Problem to work on: Give again only what runs from the line with "T101S near target" to the final line of the entries below, exactly as written and without pictures.

------ Data to process

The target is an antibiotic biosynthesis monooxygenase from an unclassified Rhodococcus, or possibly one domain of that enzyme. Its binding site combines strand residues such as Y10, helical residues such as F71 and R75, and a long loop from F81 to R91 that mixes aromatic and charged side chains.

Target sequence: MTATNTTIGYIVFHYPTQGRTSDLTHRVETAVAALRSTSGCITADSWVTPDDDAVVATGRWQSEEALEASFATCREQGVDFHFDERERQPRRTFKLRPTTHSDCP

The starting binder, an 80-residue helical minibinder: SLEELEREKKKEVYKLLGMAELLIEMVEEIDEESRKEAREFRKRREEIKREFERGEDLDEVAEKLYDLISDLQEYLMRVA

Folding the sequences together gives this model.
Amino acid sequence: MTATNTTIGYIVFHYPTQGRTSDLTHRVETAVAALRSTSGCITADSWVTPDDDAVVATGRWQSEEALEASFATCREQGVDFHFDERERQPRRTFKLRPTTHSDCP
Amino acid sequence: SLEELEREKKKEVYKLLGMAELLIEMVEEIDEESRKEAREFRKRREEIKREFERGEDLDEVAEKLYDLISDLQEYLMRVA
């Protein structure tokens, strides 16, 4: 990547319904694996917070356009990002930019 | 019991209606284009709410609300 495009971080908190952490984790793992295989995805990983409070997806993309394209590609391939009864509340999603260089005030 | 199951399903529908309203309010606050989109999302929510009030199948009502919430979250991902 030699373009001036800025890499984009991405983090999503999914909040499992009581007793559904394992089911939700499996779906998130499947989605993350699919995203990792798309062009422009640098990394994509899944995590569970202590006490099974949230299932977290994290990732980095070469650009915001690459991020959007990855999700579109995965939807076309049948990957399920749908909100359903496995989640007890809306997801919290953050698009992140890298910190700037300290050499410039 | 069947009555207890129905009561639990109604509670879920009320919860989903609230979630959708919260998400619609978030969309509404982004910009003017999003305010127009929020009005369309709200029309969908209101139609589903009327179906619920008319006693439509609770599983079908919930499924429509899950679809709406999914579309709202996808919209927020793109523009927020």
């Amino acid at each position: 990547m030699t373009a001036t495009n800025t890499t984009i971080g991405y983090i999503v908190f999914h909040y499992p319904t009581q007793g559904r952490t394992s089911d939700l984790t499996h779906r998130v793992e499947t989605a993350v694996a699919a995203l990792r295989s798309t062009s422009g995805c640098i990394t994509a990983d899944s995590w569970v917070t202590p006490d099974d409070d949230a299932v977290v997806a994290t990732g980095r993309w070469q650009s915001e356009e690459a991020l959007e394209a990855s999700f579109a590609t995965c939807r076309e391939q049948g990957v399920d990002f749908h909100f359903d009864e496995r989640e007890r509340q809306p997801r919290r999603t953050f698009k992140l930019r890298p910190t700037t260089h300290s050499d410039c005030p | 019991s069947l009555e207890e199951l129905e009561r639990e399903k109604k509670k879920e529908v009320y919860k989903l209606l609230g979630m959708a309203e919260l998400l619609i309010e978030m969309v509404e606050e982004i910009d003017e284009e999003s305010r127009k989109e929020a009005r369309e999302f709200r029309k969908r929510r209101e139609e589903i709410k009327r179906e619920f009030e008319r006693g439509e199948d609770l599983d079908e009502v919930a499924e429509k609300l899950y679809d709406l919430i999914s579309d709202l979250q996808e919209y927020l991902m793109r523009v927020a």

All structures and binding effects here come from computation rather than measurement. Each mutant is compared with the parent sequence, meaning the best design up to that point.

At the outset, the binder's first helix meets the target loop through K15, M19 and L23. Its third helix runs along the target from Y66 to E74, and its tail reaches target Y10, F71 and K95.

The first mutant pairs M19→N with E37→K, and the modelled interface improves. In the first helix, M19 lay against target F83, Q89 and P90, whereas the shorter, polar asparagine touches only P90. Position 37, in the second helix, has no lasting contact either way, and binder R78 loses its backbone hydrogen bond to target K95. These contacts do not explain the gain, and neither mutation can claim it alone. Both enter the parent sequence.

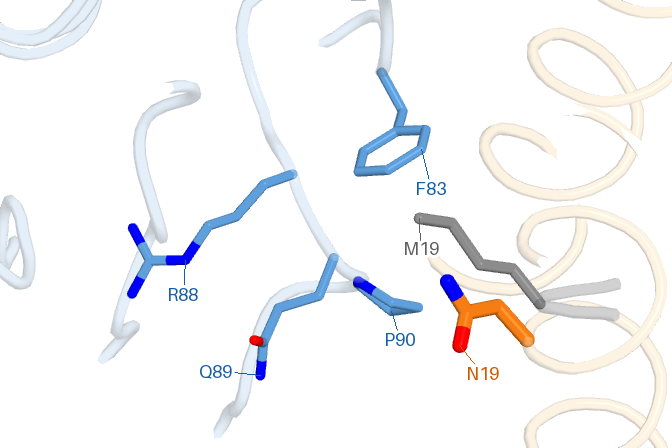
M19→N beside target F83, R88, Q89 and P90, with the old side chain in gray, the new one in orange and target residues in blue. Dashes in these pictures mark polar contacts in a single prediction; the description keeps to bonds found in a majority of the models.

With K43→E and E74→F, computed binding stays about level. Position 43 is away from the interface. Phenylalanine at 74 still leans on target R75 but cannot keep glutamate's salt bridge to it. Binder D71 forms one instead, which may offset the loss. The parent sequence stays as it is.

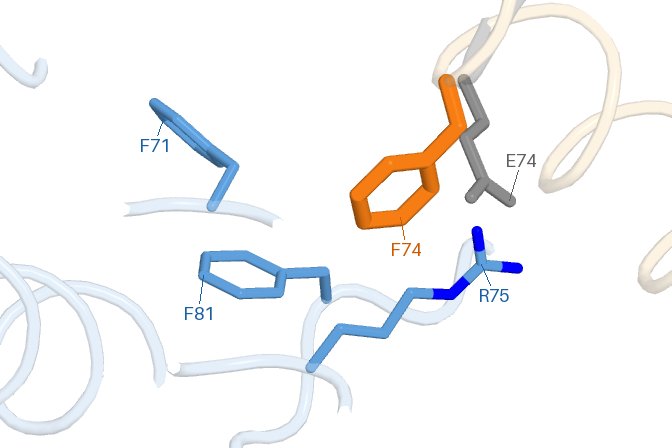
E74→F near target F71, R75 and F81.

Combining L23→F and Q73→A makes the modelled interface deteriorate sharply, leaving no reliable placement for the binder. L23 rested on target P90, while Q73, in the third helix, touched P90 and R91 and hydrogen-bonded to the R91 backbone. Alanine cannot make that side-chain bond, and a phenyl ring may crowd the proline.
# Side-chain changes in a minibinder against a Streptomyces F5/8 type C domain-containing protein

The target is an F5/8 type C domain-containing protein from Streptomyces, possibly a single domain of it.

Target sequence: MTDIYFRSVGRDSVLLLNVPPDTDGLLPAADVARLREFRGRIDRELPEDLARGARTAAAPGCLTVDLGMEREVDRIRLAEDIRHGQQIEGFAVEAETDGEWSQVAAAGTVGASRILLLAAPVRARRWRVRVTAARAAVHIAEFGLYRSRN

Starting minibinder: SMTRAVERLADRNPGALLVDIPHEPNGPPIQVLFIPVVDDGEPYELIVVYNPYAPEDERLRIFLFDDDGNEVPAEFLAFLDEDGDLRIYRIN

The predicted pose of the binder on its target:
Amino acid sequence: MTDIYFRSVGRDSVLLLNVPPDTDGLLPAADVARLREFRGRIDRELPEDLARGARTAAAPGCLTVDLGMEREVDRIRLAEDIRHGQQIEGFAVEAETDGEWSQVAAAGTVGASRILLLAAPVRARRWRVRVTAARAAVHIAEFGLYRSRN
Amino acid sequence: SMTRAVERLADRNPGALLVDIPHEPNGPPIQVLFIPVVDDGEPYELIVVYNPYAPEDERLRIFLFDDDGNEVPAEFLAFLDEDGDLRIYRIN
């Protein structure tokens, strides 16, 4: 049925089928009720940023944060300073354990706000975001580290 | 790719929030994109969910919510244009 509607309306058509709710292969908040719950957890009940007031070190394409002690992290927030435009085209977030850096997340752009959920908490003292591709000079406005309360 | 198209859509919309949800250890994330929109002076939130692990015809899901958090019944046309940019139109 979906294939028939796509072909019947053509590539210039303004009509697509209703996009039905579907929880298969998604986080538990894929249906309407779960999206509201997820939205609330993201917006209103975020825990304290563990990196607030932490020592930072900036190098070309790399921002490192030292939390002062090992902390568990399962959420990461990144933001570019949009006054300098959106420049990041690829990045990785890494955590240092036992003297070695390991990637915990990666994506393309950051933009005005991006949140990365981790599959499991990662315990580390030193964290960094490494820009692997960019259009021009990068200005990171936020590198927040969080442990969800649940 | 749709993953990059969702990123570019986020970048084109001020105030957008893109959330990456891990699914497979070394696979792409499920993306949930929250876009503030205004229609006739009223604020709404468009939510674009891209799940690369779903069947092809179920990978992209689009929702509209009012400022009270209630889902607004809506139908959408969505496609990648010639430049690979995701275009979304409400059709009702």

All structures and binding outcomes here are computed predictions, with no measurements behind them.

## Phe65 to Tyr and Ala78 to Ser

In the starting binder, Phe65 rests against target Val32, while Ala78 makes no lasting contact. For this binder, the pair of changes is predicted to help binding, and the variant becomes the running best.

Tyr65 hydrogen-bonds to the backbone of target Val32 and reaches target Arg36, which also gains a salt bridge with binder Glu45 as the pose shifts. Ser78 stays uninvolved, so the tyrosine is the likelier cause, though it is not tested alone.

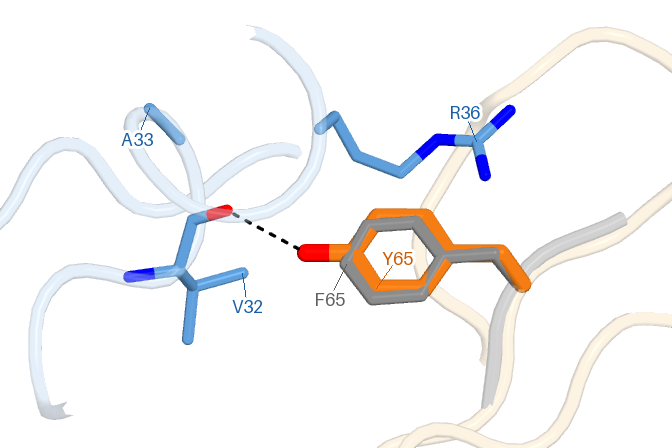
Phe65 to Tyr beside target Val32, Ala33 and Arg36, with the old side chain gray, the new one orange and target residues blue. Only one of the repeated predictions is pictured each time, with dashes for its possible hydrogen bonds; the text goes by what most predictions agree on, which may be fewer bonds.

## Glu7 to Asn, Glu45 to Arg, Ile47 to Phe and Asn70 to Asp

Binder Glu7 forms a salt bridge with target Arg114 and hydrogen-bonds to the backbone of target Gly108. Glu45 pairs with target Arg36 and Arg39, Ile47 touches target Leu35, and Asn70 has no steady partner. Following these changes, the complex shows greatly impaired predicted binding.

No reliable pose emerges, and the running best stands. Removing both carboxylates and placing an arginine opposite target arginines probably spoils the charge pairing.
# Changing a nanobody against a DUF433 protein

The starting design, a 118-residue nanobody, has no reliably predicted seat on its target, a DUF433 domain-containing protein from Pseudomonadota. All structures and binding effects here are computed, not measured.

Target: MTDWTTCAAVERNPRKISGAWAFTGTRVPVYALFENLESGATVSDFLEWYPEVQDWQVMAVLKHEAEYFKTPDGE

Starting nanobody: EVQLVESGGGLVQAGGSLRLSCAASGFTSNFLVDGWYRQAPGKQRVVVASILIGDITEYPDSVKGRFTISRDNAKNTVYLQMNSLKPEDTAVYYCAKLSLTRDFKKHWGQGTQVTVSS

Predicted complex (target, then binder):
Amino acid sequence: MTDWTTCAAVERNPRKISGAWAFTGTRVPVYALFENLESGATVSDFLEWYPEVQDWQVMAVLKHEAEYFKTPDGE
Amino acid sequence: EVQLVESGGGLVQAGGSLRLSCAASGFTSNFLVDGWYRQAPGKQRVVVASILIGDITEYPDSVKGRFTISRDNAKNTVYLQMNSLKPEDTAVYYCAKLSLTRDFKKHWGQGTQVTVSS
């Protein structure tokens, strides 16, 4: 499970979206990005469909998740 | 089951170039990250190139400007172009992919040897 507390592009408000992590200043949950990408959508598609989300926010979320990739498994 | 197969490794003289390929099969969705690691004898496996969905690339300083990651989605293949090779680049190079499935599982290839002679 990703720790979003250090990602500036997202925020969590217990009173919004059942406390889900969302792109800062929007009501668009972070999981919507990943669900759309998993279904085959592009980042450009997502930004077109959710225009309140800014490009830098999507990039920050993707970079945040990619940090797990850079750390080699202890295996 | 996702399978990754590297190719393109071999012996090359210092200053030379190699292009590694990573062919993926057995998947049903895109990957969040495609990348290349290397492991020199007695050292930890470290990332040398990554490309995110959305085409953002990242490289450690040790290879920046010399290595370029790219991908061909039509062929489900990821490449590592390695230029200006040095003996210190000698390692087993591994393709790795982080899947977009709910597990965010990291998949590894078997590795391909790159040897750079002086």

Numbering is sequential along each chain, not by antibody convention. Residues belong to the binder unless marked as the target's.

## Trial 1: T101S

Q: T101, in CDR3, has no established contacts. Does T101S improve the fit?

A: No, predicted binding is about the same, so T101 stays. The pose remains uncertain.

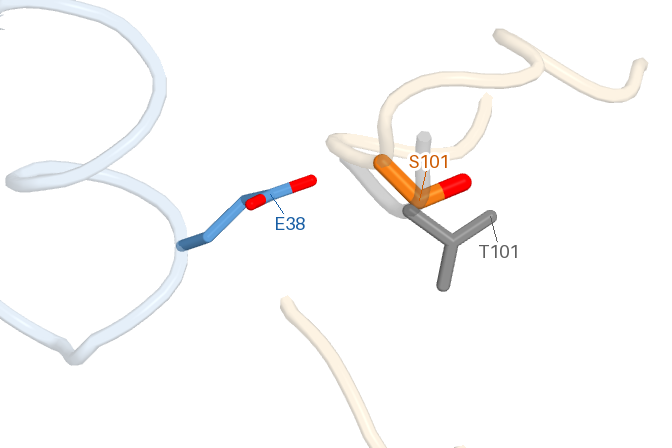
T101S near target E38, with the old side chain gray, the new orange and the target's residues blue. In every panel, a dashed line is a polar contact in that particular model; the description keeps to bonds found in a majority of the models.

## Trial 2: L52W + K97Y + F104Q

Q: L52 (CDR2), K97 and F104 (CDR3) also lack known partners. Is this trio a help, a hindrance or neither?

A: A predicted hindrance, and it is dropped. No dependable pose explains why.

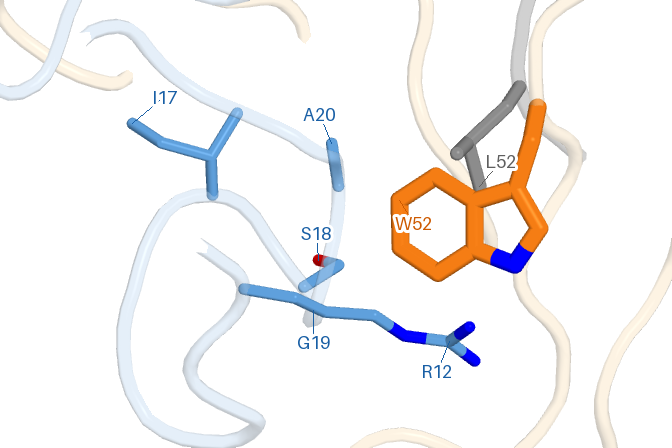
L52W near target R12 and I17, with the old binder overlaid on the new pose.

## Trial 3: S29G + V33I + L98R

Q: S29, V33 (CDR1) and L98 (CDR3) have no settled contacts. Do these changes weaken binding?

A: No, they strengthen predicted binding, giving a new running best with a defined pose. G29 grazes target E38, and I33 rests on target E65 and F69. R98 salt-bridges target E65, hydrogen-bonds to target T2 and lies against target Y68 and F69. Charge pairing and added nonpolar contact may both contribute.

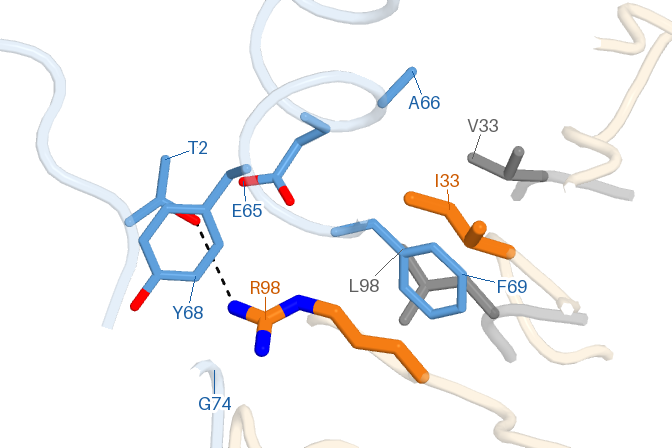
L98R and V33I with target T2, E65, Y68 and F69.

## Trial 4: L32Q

------------

The answer:
T101S near target E38, with the old side chain gray, the new orange and the target's residues blue. In every panel, a dashed line is a polar contact in that particular model; the description keeps to bonds found in a majority of the models.

## Trial 2: L52W + K97Y + F104Q

Q: L52 (CDR2), K97 and F104 (CDR3) also lack known partners. Is this trio a help, a hindrance or neither?

A: A predicted hindrance, and it is dropped. No dependable pose explains why.

L52W near target R12 and I17, with the old binder overlaid on the new pose.

## Trial 3: S29G + V33I + L98R

Q: S29, V33 (CDR1) and L98 (CDR3) have no settled contacts. Do these changes weaken binding?

A: No, they strengthen predicted binding, giving a new running best with a defined pose. G29 grazes target E38, and I33 rests on target E65 and F69. R98 salt-bridges target E65, hydrogen-bonds to target T2 and lies against target Y68 and F69. Charge pairing and added nonpolar contact may both contribute.

L98R and V33I with target T2, E65, Y68 and F69.

## Trial 4: L32Q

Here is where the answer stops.